During cyclic mechanical loading, fatigue failure eventually occurs. Built-in residual stress (RS) is a component of the total loading condition that is not directly observable and can therefore be underestimated in fatigue lifetime estimations. It is generally known that tensile RS shortens fatigue life, while compressive RS prolongs it. However, quantifying these effects is challenging because extensive experimental work is required. The present contribution focuses on the detrimental influence of tensile RS and demonstrates how the fatigue crack growth rate (FCGR) may vary under tensile residual-stress field.

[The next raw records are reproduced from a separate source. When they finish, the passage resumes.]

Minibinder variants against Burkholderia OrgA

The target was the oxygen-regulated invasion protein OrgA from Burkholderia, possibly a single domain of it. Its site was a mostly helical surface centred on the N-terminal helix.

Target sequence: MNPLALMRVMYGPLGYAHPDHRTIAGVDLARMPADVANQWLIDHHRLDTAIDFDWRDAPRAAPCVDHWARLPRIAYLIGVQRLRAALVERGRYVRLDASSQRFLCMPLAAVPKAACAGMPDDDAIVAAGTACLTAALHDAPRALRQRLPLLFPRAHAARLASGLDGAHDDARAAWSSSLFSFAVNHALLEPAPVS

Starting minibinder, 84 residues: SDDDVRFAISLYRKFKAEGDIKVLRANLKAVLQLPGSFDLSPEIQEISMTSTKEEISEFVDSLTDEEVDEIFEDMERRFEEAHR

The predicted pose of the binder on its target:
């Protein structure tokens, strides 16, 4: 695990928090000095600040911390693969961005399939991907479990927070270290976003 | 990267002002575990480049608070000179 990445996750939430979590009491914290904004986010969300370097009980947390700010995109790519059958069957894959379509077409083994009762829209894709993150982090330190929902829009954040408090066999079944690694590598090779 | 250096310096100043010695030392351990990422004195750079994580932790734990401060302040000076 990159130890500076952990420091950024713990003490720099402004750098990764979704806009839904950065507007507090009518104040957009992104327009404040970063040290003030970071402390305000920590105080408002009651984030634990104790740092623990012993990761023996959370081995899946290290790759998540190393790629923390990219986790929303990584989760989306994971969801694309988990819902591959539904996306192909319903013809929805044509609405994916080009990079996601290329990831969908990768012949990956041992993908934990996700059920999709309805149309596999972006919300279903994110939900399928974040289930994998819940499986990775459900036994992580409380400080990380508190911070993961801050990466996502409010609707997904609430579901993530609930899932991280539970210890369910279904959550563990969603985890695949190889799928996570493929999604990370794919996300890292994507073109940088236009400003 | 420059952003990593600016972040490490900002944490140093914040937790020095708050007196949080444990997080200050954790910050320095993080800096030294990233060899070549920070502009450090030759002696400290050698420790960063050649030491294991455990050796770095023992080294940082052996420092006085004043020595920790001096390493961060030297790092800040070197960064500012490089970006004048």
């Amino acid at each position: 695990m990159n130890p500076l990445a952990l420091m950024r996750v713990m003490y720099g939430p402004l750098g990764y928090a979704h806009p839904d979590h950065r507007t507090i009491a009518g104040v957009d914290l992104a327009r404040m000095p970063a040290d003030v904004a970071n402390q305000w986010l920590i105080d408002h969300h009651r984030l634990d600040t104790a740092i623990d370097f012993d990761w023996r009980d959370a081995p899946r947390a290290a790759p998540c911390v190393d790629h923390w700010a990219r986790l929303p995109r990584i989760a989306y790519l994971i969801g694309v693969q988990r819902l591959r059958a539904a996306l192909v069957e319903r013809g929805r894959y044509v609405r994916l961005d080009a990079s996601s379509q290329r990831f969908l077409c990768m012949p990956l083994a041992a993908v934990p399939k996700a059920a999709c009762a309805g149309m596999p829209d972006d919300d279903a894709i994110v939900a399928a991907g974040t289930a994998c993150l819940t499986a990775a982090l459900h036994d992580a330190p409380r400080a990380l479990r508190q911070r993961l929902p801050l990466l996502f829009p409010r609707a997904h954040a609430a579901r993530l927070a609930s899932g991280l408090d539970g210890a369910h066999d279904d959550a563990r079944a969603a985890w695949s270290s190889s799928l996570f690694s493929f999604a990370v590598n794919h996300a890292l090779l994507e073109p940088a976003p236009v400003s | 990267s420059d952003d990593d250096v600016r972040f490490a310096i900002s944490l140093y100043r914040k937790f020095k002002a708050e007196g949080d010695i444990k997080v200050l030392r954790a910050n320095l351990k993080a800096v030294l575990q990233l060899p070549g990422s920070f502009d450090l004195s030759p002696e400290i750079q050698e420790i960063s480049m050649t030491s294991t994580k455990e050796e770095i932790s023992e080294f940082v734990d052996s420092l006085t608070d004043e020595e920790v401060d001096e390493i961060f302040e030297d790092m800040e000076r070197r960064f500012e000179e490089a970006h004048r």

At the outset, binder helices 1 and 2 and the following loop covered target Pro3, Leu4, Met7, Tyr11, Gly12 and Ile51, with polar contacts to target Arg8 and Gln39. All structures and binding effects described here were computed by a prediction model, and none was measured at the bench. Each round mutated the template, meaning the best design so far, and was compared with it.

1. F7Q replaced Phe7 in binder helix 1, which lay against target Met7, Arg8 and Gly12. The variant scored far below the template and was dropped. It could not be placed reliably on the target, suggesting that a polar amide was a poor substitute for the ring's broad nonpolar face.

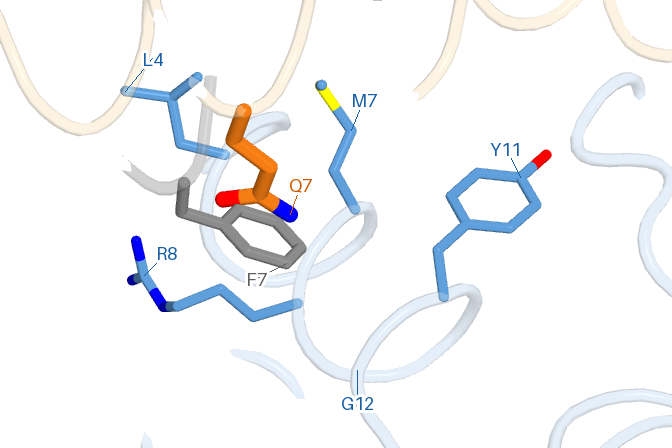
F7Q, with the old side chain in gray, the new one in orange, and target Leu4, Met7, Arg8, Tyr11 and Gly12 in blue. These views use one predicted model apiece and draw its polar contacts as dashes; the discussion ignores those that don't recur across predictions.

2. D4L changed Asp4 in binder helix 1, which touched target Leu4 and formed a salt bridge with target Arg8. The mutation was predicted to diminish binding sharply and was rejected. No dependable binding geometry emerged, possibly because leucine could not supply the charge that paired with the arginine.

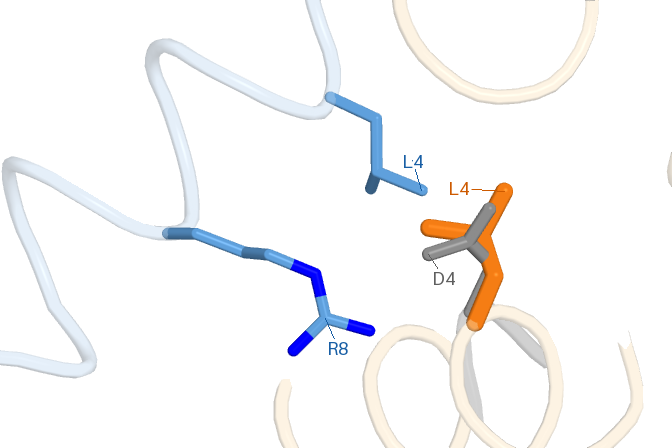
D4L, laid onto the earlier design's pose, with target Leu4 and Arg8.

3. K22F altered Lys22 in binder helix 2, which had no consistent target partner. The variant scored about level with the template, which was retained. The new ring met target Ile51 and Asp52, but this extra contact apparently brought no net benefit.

Figure 1 presents a schematic illustration of the procedure used in this work. All specimens were extracted directly from a single railway axle after induction hardening, with built-in residual stresses. First, the depth-dependent microstructure and tensile mechanical properties were characterised. Afterwards, RS measurements were performed. With known RS field, the design of the FCGR experimental campaign was carried out to obtain the required results.

Reliable RS determination is essential when evaluating tensile RS effects. Therefore, three different RS field determination techniques were applied to specimens manufactured from the induction hardened railway axle, whose RS field had been previously characterised [1, 2]. X-ray diffraction, relaxation method and numerical modelling were used to determine the RS field. The three methods showed consistency and repeatability in the obtained RS profiles.

The FCGR experiments were performed under different loading conditions. Three load ratios were considered: a high ratio R = 0.8, where crack closure effects are minimal; an intermediate ratio R = 0.1, where crack closure is active; and a low load ratio R = −1.0, where crack closure is even more pronounced. The maximum stress intensity factor (Kmax) at the beginning of crack growth was kept constant for all load ratios (R). The results confirm that RS significantly affects FCGR, but its influence depends on the applied loading ratio. The obtained result will enable a more accurate estimation of the magnitude of the effect of residual stresses on the resulting fatigue crack propagation rate at various loading conditions.